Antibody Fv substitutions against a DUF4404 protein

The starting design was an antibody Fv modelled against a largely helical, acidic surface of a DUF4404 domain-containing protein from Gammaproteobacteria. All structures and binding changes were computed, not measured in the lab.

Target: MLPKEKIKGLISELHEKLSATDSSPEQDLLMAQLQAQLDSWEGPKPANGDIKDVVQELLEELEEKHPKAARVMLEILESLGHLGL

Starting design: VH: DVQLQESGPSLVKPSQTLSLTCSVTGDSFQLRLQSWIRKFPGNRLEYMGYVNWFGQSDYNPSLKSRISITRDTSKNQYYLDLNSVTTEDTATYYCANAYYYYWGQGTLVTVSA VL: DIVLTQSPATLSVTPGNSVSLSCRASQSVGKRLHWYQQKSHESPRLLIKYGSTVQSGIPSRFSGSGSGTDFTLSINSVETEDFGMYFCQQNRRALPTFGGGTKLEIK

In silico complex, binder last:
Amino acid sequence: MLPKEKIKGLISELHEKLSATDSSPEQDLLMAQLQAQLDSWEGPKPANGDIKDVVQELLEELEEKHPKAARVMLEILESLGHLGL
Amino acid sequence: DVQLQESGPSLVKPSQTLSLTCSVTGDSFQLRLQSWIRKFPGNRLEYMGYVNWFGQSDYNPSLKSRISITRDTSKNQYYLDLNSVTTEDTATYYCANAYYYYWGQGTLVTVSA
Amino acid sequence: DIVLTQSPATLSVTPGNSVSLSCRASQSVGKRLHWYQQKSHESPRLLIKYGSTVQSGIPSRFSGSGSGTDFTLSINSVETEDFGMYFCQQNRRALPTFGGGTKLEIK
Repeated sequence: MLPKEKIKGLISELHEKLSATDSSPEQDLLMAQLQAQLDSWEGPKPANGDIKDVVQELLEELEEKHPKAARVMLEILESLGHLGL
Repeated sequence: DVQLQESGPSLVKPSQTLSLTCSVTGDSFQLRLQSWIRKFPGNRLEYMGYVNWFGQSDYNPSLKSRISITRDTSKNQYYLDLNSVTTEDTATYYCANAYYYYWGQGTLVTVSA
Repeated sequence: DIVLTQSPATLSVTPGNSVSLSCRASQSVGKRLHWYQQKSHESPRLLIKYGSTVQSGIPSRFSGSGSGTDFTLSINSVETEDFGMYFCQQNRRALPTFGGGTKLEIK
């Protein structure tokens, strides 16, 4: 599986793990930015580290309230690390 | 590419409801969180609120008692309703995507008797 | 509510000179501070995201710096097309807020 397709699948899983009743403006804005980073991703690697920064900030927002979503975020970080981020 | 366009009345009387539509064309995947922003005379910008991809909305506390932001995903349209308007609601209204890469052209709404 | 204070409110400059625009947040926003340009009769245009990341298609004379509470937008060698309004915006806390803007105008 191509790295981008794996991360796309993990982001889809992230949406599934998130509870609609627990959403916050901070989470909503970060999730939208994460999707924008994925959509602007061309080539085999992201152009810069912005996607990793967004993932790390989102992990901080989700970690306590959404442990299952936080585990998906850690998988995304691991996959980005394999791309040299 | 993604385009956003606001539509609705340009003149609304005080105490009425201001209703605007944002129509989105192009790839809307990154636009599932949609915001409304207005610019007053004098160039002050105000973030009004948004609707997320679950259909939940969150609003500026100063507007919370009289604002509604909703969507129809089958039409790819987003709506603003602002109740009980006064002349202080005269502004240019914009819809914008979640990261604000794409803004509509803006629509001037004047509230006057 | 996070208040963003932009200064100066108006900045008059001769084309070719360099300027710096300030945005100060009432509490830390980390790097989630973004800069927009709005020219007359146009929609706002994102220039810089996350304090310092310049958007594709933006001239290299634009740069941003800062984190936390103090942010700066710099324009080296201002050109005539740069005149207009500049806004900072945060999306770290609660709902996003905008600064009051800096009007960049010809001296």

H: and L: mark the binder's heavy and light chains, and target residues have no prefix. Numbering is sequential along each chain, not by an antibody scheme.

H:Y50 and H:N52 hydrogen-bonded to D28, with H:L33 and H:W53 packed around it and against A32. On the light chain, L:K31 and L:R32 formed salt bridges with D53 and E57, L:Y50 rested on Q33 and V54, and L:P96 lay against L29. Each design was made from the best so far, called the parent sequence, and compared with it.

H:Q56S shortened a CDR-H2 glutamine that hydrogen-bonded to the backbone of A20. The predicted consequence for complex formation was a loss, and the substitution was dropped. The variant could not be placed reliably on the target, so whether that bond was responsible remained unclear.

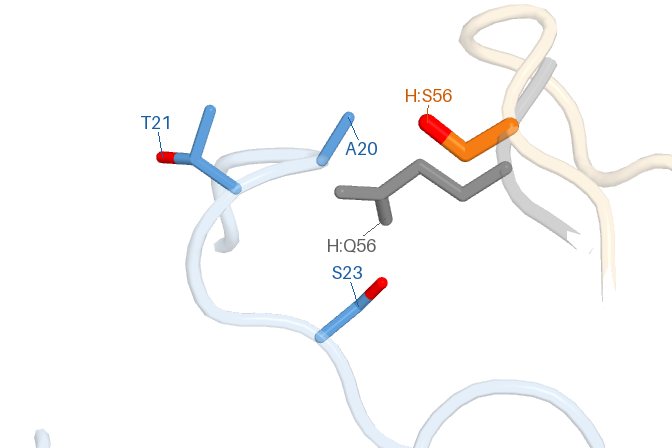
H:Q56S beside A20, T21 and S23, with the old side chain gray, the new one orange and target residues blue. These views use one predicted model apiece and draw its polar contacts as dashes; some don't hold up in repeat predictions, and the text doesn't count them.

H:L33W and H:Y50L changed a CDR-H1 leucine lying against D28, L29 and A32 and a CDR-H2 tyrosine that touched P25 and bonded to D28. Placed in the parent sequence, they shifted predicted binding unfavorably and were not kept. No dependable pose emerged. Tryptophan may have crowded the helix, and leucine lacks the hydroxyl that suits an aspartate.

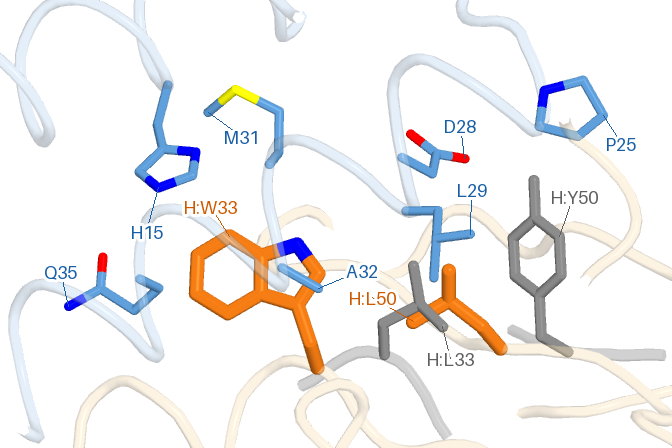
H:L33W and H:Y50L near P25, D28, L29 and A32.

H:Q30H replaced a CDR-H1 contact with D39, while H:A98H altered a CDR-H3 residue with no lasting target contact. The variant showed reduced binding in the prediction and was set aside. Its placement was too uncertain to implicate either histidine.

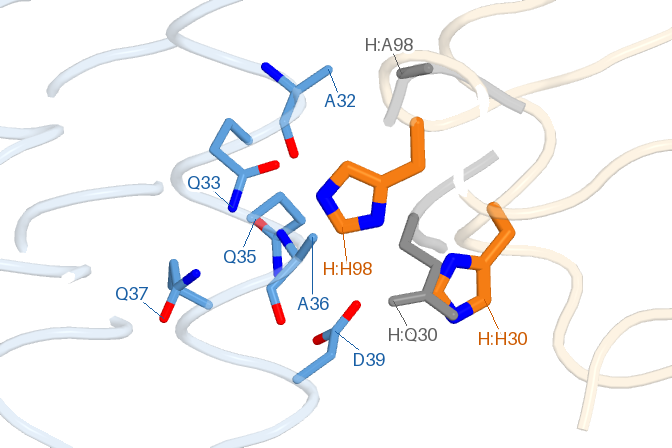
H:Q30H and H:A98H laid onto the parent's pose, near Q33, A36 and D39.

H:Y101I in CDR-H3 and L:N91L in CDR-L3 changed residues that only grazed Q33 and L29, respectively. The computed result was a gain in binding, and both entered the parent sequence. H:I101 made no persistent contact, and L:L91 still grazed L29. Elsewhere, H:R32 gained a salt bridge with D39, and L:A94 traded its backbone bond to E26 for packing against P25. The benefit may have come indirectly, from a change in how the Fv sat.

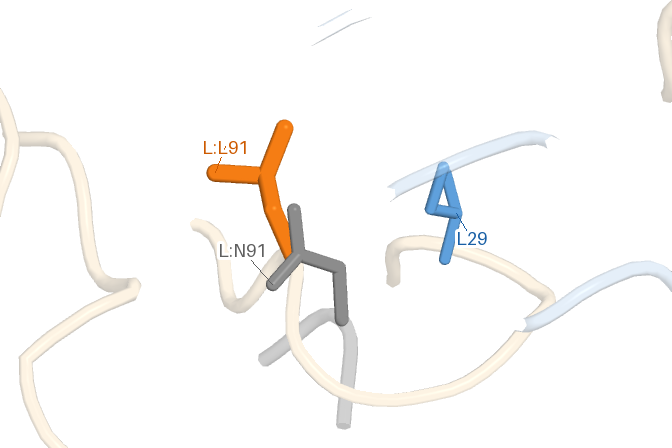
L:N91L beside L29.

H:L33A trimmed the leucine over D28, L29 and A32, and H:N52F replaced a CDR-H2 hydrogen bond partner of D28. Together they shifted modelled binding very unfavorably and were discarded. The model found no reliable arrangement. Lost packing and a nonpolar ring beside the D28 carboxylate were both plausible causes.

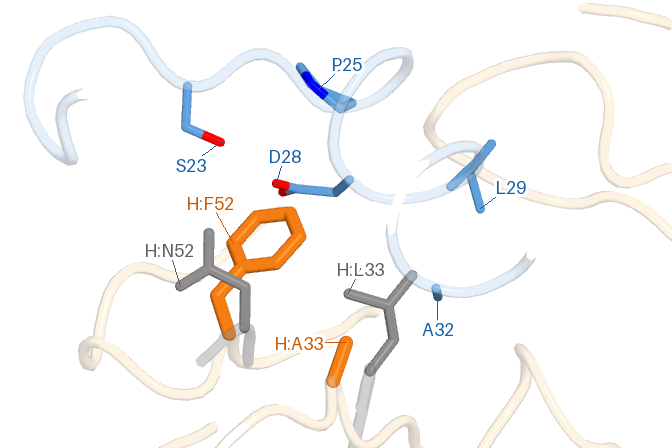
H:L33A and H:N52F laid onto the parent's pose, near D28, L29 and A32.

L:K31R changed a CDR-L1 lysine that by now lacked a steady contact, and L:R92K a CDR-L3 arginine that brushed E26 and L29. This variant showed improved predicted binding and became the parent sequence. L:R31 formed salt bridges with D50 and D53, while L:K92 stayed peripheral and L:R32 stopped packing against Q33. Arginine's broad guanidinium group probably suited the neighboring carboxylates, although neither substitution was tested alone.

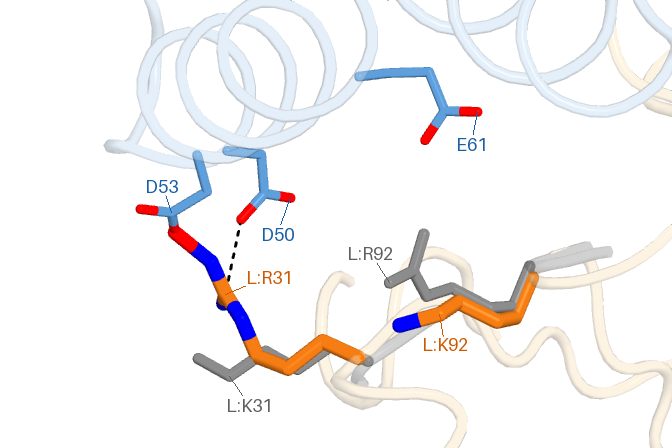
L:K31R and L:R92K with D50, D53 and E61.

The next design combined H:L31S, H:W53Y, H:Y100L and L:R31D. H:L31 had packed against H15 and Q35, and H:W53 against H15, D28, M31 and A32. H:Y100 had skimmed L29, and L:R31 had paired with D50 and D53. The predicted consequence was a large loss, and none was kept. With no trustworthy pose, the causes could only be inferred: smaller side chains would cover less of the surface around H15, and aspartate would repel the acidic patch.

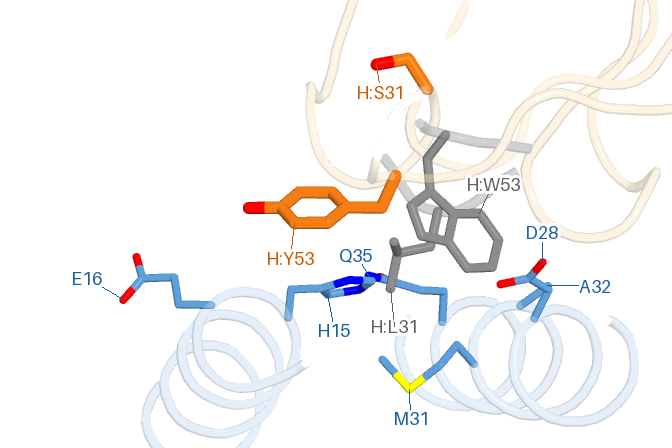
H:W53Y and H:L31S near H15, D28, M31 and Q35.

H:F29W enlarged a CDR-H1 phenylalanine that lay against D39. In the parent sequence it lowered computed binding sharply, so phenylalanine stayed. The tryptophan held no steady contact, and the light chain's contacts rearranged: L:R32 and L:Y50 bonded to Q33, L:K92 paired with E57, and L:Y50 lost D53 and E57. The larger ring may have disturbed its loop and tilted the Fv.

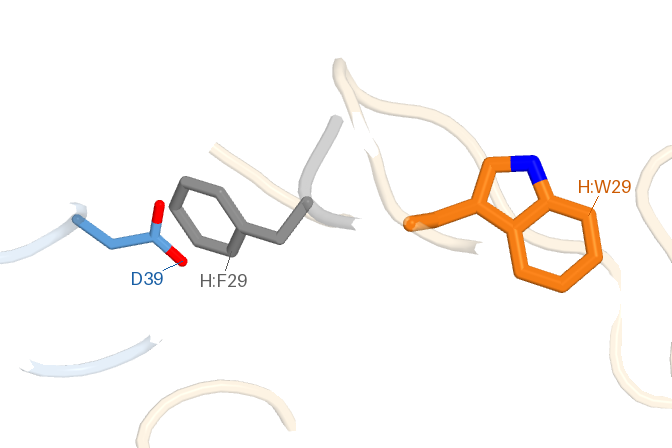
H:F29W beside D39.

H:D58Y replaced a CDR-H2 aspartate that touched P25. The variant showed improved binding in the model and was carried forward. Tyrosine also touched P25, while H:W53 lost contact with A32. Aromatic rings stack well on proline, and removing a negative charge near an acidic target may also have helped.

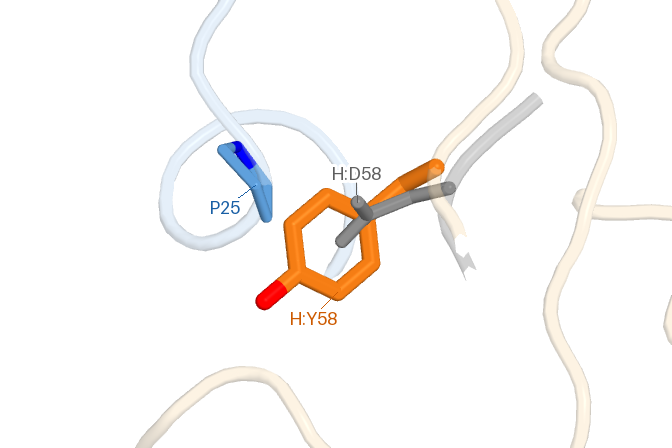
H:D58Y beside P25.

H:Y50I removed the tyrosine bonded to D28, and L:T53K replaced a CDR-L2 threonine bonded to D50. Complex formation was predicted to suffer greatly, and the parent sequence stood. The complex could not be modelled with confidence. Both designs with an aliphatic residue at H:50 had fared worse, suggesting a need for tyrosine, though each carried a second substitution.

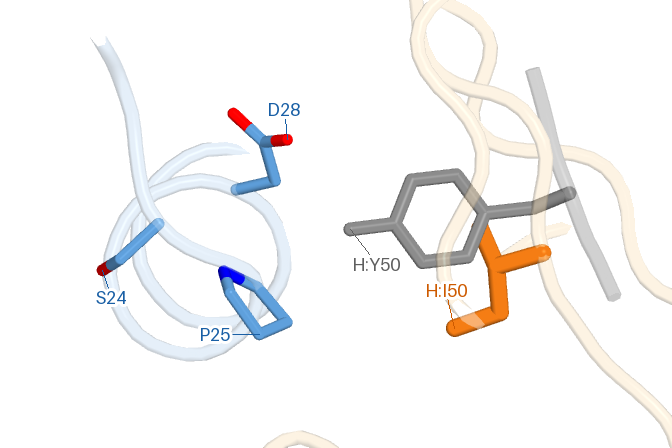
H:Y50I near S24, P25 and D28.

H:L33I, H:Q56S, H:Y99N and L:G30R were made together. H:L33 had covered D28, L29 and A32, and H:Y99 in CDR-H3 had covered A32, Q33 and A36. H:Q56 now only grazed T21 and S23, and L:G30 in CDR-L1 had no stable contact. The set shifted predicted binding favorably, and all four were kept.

**What you should do:** Give back, exactly and without pictures, the stretch of the records above from the line containing "H:L33A and H:N52F" through the line containing "H:F29W beside D39.", with both end lines included.

**Written response:**
H:L33A and H:N52F laid onto the parent's pose, near D28, L29 and A32.

L:K31R changed a CDR-L1 lysine that by now lacked a steady contact, and L:R92K a CDR-L3 arginine that brushed E26 and L29. This variant showed improved predicted binding and became the parent sequence. L:R31 formed salt bridges with D50 and D53, while L:K92 stayed peripheral and L:R32 stopped packing against Q33. Arginine's broad guanidinium group probably suited the neighboring carboxylates, although neither substitution was tested alone.

L:K31R and L:R92K with D50, D53 and E61.

The next design combined H:L31S, H:W53Y, H:Y100L and L:R31D. H:L31 had packed against H15 and Q35, and H:W53 against H15, D28, M31 and A32. H:Y100 had skimmed L29, and L:R31 had paired with D50 and D53. The predicted consequence was a large loss, and none was kept. With no trustworthy pose, the causes could only be inferred: smaller side chains would cover less of the surface around H15, and aspartate would repel the acidic patch.

H:W53Y and H:L31S near H15, D28, M31 and Q35.

H:F29W enlarged a CDR-H1 phenylalanine that lay against D39. In the parent sequence it lowered computed binding sharply, so phenylalanine stayed. The tryptophan held no steady contact, and the light chain's contacts rearranged: L:R32 and L:Y50 bonded to Q33, L:K92 paired with E57, and L:Y50 lost D53 and E57. The larger ring may have disturbed its loop and tilted the Fv.

H:F29W beside D39.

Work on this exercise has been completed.